After failed attempts to push climate change legislation in his first term, President Barack Obama is going around Congress to move forward his climate change goals.
Obama is using executive authority to act on one of his 2012 campaign promises: set a standard for utility companies that would make 80 percent of America's electricity clean by 2035. This week, the Environmental Protection Agency proposed ambitious new rules that could reduce carbon emissions from power plants by 30 percent, compared to 2005 levels, by 2030.
Some are calling the Clean Power Plan proposal one of the most significant steps aimed at combating global warming to come out of the White House.
The electric power sector, primarily coal plants, accounts for about 40 percent of carbon emissions and about a third of all greenhouse gas emissions. Coal plants are the largest producer of electricity in the United States – nearly 40 percent. A big change there could have a significant impact on greenhouse gas emissions and the amount of electricity produced with clean technology.

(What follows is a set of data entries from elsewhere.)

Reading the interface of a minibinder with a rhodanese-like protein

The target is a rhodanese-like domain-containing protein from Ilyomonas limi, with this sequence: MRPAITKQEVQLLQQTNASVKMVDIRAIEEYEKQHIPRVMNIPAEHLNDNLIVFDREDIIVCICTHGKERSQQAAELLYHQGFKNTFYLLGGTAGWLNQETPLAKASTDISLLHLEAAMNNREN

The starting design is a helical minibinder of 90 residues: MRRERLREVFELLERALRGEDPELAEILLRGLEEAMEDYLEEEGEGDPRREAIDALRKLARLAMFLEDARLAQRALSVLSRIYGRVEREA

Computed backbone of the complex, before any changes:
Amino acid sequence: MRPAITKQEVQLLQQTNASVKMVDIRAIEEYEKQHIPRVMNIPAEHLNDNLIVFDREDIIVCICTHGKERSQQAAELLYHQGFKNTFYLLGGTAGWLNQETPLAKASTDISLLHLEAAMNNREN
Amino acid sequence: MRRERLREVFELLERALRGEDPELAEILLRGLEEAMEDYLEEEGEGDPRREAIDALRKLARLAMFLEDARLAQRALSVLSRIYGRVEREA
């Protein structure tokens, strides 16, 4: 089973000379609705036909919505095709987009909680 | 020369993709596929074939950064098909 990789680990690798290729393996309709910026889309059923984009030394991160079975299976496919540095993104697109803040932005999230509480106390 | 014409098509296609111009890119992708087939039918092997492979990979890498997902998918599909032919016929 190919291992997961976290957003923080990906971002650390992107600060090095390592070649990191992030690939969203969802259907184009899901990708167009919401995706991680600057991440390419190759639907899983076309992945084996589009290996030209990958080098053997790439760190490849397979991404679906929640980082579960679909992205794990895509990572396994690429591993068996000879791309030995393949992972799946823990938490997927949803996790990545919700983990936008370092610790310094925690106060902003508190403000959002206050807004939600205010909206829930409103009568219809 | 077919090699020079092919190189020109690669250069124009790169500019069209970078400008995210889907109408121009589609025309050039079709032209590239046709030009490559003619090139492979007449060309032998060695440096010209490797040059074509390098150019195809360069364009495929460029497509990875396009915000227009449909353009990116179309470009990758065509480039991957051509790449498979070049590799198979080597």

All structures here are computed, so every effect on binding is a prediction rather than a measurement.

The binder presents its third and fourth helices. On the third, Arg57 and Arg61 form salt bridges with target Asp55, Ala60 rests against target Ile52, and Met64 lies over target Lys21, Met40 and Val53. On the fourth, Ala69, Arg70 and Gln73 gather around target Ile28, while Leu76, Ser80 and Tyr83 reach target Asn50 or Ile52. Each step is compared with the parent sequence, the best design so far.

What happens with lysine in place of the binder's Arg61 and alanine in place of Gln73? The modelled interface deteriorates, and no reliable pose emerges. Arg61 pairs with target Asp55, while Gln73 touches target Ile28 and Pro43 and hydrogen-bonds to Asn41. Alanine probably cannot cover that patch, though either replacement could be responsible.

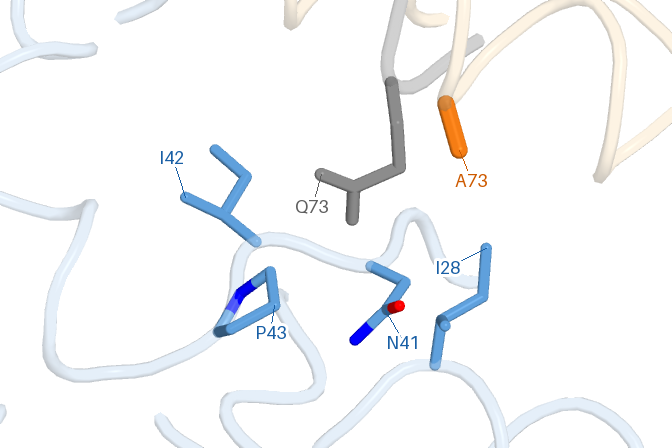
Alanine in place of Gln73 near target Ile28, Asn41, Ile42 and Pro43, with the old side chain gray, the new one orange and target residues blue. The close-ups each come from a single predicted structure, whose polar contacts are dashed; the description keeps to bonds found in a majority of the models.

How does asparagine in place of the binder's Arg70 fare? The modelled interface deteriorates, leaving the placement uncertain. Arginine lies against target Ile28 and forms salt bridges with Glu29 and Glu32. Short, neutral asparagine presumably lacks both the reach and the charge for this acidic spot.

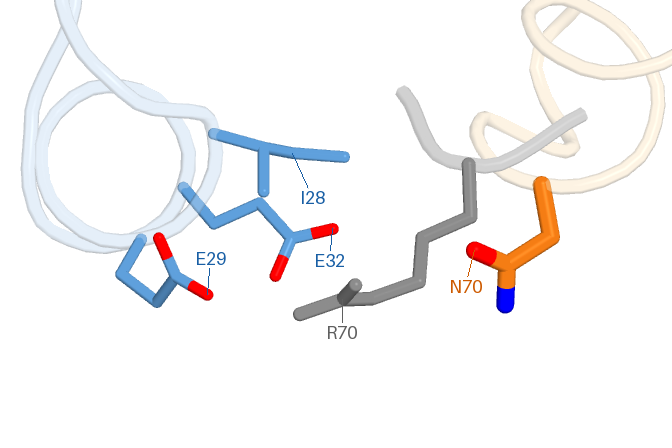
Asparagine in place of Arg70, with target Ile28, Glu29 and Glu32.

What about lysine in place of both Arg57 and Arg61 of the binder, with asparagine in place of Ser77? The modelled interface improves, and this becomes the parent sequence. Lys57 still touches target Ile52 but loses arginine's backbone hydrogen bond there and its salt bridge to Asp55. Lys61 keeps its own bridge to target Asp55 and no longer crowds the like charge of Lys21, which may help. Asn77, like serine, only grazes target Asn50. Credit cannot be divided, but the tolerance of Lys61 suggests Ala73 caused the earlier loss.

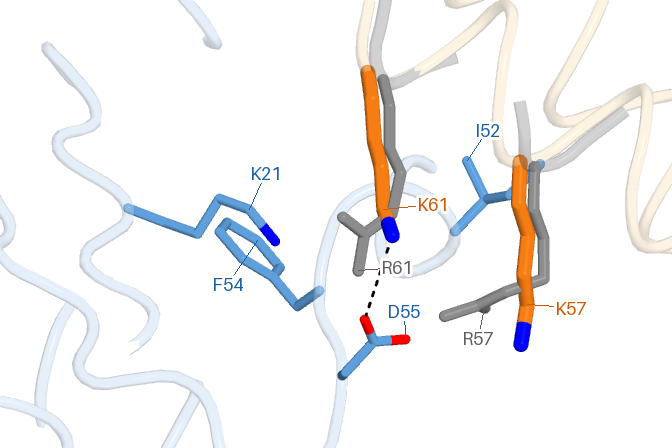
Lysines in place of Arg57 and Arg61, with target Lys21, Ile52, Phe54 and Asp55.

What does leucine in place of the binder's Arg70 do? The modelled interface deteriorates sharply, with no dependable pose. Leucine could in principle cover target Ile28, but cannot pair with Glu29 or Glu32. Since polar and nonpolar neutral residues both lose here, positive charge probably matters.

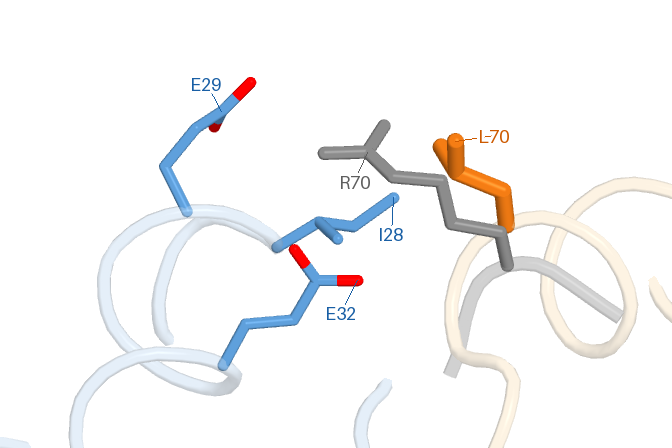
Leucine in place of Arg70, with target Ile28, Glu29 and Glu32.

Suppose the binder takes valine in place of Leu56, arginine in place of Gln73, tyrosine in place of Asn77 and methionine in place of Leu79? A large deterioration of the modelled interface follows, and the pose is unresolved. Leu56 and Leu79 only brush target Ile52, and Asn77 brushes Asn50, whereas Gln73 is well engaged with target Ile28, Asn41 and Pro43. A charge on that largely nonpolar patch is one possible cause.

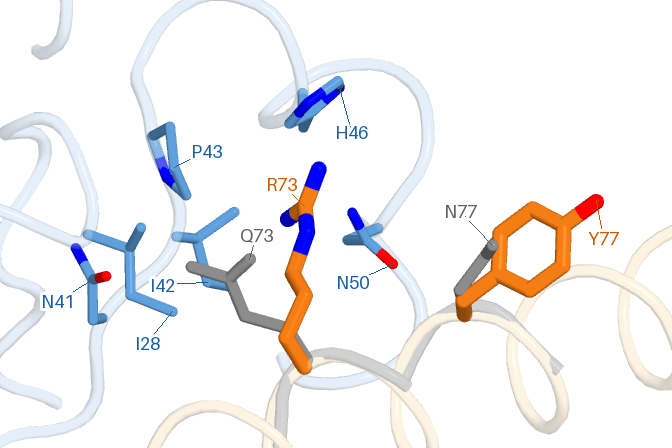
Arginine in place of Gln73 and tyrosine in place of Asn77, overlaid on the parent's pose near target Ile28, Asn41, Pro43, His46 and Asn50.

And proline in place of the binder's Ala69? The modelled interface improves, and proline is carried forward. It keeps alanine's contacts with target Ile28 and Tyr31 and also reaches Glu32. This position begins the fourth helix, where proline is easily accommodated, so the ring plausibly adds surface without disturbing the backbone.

But it is difficult to predict how much these changes – assuming the current proposal becomes the final rule – will chip away at that 80-percent-by-2035 goal. Regardless, this rule could reduce the amount of coal-produced energy and encourage utility companies to adopt clean technologies, said David Konisky, a public policy professor at Georgetown University.
"The new rule will represent an important step forward on reducing these emissions," Konisky said.
Under the EPA's proposed rule, coal-fired power plants across the country would have to adopt the new carbon emission limits, and each state would decide how to make it happen it from a list of options. The options include establishing or joining a regional or state-based cap-and-trade program, or plants could adopt clean energy technologies—such as solar or wind power.
The concept behind the new rules come from Obama's Climate Action Plan, which he announced a year ago.
"Right now, there are no federal limits to the amount of carbon pollution that those plants can pump into our air. None. Zero. That's not right, that's not safe, and it needs to stop," he said in a speech at Georgetown University in 2013. "So today, for the sake of our children, and the health and safety of all Americans, I'm directing the (EPA) to put an end to the limitless dumping of carbon pollution from our power plants and complete new pollution standards for both new and existing power plants."
So how are Obama and the EPA able to put these regulations in place without Congress? Back in 2007, the Supreme Court ruled that the EPA is required to regulate greenhouse gas emissions under the Clean Air Act. On the same day he gave his Georgetown speech, Obama directed the EPA to act on this rule and come up with a proposal regarding the first-ever regulations on carbon emissions at new power plants by Sep. 20, 2013 (they did) and regulations for existing power plants by June 1, 2014 (the latest proposal).
The EPA will spend the next year collecting comments on the proposal, and Obama expects them to issue a final rule by June 1, 2015.
We expect the administration will encounter plenty of opposition before the EPA issues its final rule and begins to enforce the regulations. We'll be watching to see how events play out. For now, we move this promise from Stalled to In the Works.